Hulpeloos zat hij op de grond. Eric Braamhaar keek vertwijfeld naar doelman Martin Hansen van ADO Den Haag. Er moest toch wel iets aan de hand zijn, bedacht de arbiter. Een blessurebehandeling volgde, terwijl trainer Henk Fraser de pauze gebruikte om zijn elftal goed neer te zetten.
Het Frasertje was geboren. Na de wedstrijd tegen FC Groningen bekende de Rotterdamse trainer dat hij zijn doelman de opdracht had gegeven om de blessure te veinzen.
De aanklager betaald voetbal stelde geen onderzoek in. Ook niet recent, toen Fraser een soortgelijke actie met doelman Eloy Room herhaalde.
De vereniging Coaches Betaald Voetbal liet bij monde van de voorzitter weten nog geen actie te ondernemen, mits de actie niet door veel trainers zou worden overgenomen. Nou meneer Marsman, misschien moet u even op internet zoeken. Sinds november 2015 is het Frasertje veelvuldig geïmiteerd.

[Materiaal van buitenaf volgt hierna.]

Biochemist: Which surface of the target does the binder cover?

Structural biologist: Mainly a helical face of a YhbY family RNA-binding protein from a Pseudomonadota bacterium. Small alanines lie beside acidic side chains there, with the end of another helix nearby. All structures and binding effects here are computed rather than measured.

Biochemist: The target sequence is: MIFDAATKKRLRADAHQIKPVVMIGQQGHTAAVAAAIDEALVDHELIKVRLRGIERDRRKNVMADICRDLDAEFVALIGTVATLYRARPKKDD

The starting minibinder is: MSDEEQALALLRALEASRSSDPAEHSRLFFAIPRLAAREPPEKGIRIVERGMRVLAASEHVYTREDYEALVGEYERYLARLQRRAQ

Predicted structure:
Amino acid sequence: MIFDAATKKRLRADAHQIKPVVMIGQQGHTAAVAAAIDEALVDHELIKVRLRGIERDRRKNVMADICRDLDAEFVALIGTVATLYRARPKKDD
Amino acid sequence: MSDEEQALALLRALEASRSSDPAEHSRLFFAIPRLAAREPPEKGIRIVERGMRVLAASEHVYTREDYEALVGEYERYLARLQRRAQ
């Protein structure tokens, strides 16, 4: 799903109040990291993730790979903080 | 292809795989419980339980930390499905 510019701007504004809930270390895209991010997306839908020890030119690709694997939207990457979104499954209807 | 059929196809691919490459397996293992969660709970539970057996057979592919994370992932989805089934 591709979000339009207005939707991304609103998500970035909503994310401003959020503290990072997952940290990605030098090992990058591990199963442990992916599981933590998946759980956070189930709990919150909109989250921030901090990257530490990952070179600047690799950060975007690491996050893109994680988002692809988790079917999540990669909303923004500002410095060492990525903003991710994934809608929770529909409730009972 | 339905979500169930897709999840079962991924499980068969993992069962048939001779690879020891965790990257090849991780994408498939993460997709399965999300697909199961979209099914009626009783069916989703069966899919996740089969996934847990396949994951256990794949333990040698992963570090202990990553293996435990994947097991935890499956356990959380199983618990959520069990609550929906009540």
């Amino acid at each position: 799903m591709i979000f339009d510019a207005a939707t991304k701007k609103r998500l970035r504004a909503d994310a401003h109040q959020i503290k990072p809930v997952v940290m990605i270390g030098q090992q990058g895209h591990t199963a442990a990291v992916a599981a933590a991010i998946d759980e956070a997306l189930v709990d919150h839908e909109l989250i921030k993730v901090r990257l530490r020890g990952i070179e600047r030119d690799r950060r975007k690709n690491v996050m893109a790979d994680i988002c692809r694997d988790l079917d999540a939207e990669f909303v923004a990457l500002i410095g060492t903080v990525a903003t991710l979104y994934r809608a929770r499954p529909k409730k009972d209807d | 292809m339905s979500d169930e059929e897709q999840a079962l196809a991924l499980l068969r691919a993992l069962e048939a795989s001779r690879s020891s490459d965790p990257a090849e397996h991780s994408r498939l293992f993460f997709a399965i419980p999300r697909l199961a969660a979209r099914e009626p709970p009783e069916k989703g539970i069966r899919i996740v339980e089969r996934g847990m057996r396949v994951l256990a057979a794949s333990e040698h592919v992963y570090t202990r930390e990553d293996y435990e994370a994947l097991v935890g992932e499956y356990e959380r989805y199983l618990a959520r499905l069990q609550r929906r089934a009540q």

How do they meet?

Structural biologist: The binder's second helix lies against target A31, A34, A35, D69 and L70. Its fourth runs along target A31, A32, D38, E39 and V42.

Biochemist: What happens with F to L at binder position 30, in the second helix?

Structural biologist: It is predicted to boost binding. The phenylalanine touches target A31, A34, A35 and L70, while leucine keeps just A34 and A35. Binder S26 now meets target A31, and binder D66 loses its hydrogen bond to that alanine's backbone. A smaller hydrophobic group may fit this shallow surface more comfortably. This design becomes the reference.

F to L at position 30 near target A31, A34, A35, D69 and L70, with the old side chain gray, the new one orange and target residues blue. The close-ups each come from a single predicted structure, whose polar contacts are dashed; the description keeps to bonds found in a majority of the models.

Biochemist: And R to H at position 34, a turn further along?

Zelfs bij mijn plaatselijke trots, de vv Spijkenisse, heeft het Frasertje zijn intrede gedaan. Alleen noemen we het daar een Wuppie, vernoemd naar trainer Peter Wubben. In de laatste twee thuiswedstrijden tegen DFS en Zwaluwen liet de oefenmeester Dyron Bijl even gestrekt gaan. Niets aan de hand bleek achteraf. De keeper maakte moeiteloos de negentig minuten vol.

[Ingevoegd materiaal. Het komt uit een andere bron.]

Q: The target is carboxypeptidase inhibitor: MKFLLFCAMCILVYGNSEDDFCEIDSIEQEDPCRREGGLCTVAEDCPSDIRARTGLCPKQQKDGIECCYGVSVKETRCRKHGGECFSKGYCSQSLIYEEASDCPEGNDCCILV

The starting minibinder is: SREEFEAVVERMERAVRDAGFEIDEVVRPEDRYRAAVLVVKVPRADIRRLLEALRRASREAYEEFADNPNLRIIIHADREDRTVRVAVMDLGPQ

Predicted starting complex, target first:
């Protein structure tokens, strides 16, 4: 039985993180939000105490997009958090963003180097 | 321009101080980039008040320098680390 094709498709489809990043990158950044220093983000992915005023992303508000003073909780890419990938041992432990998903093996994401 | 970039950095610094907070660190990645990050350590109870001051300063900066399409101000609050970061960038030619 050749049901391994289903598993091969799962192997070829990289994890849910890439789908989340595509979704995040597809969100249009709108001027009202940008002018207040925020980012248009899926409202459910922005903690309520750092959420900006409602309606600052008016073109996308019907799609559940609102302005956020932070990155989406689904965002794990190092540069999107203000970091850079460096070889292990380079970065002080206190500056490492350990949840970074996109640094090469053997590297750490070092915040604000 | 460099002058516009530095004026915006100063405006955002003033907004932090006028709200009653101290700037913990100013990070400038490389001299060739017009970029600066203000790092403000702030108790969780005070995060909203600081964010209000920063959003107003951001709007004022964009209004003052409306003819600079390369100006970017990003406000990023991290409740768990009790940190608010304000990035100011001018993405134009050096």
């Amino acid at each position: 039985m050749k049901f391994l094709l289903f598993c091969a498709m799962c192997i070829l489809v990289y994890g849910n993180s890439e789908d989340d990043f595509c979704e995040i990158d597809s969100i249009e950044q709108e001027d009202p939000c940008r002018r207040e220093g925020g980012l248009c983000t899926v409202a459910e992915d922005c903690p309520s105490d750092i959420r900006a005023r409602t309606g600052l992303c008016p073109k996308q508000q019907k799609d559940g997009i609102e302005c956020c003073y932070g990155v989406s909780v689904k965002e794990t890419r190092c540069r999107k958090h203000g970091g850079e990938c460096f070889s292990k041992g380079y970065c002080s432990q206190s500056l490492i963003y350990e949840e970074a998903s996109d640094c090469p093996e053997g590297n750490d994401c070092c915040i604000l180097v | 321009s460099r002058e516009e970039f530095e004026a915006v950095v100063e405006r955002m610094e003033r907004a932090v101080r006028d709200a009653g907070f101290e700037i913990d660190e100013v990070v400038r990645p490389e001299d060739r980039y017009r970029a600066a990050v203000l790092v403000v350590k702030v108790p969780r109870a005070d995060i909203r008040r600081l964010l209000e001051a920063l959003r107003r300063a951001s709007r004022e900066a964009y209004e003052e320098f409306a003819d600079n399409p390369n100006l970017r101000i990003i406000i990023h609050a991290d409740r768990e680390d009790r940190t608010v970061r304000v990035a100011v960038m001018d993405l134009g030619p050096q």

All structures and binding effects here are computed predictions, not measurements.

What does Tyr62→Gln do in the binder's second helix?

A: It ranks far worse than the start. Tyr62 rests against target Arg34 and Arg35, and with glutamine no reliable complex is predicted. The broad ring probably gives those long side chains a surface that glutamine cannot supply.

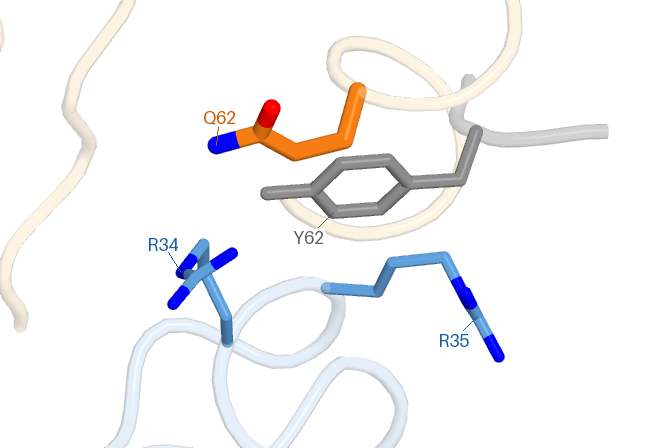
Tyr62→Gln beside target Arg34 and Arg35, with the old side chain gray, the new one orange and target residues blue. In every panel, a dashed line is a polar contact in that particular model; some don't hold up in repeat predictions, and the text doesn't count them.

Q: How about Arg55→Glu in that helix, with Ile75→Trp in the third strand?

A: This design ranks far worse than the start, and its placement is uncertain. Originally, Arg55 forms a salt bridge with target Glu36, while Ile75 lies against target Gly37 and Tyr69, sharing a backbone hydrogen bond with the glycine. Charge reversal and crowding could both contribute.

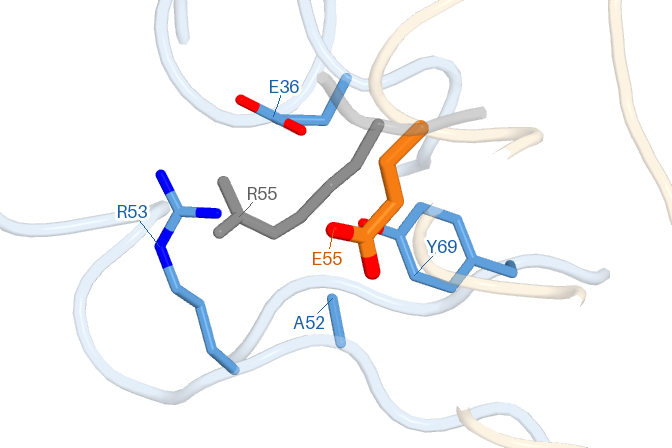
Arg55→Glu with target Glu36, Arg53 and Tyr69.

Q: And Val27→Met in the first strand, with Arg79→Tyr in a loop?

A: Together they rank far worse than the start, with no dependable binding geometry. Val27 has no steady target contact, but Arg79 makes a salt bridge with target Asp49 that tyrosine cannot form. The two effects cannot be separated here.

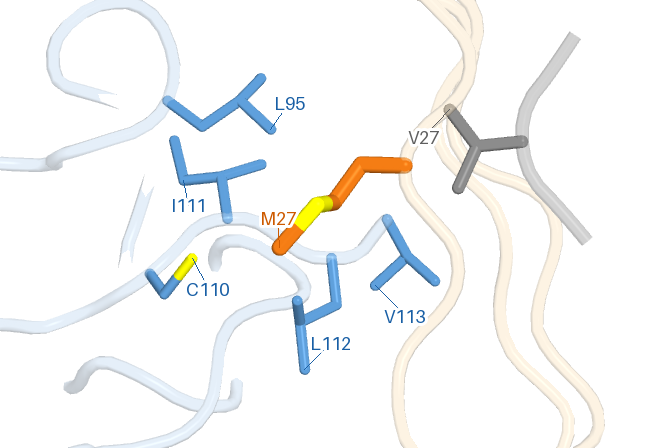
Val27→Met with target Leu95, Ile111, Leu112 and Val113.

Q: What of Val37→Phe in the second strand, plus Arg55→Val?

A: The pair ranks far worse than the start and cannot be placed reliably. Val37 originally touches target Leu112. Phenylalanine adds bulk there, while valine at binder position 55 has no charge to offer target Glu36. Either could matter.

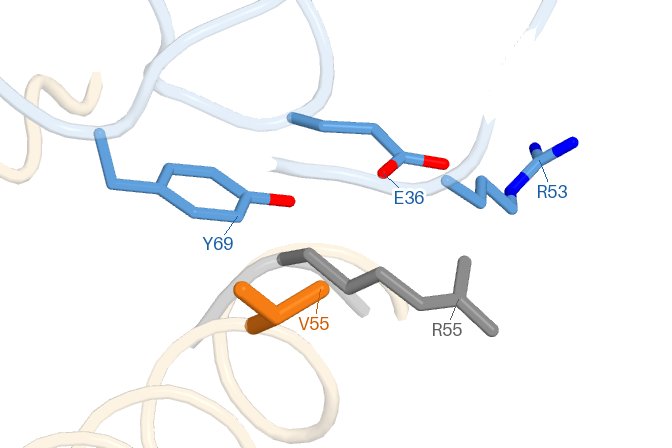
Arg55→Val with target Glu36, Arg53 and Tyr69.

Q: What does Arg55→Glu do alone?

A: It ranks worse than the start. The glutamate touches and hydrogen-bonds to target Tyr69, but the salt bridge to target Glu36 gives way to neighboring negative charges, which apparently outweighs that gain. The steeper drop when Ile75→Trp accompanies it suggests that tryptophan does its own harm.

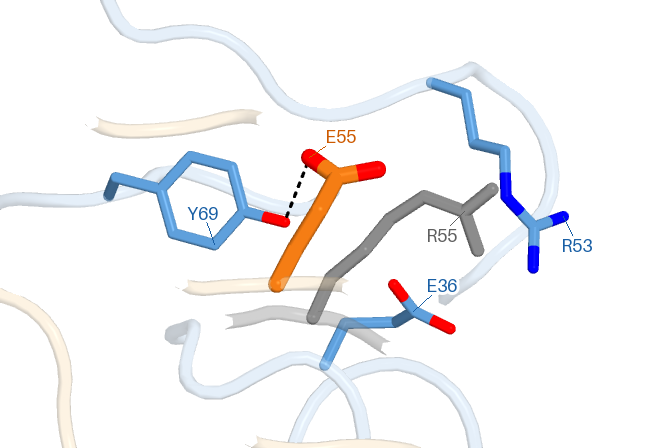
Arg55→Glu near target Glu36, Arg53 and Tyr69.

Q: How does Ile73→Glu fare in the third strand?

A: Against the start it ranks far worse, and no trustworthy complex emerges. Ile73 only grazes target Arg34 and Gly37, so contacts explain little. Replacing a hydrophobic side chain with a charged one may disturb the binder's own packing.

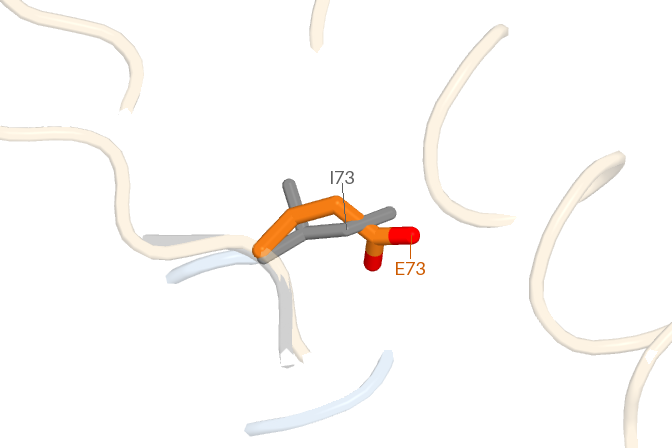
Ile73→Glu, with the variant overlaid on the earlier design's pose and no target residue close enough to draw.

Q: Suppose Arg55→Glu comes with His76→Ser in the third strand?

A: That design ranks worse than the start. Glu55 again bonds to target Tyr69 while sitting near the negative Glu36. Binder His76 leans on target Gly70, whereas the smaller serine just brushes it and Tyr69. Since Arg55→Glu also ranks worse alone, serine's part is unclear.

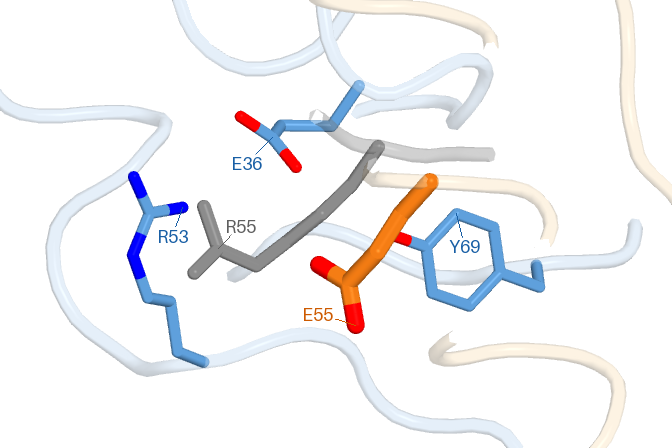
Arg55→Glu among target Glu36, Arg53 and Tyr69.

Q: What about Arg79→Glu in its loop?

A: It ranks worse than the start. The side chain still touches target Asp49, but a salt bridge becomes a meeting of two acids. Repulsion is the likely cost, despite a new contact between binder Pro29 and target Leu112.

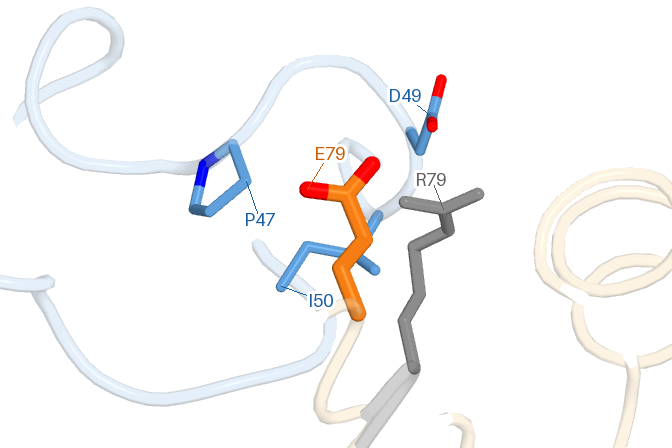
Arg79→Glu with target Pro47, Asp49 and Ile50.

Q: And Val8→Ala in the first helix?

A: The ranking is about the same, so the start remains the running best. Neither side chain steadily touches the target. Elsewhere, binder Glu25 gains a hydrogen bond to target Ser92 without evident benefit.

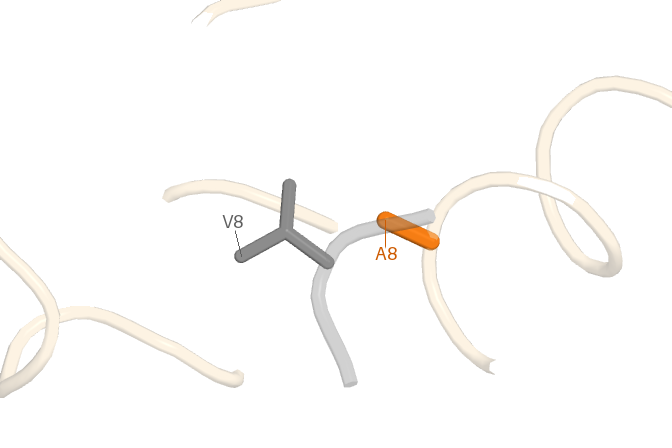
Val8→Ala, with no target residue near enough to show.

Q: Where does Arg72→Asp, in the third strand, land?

Blijft de vraag: hoe goed of hoe fout is het Frasertje c.q. de Wuppie? Vanuit de trainer gezien is het een slimme zet. Want zeg nou eerlijk: als één van je spelers de verkeerde schoenen aan heeft, dan kun je hem niet een minuut missen om even ander sloffen aan te trekken.
De tegenstander kan worden benadeeld. Zeker als het elftal een stuk sterker lijkt en de opponent overrompelt. Dan komt zo’n pauze heel ongelegen. Dat lijkt toch op z’n zachtst gezegd onsportief.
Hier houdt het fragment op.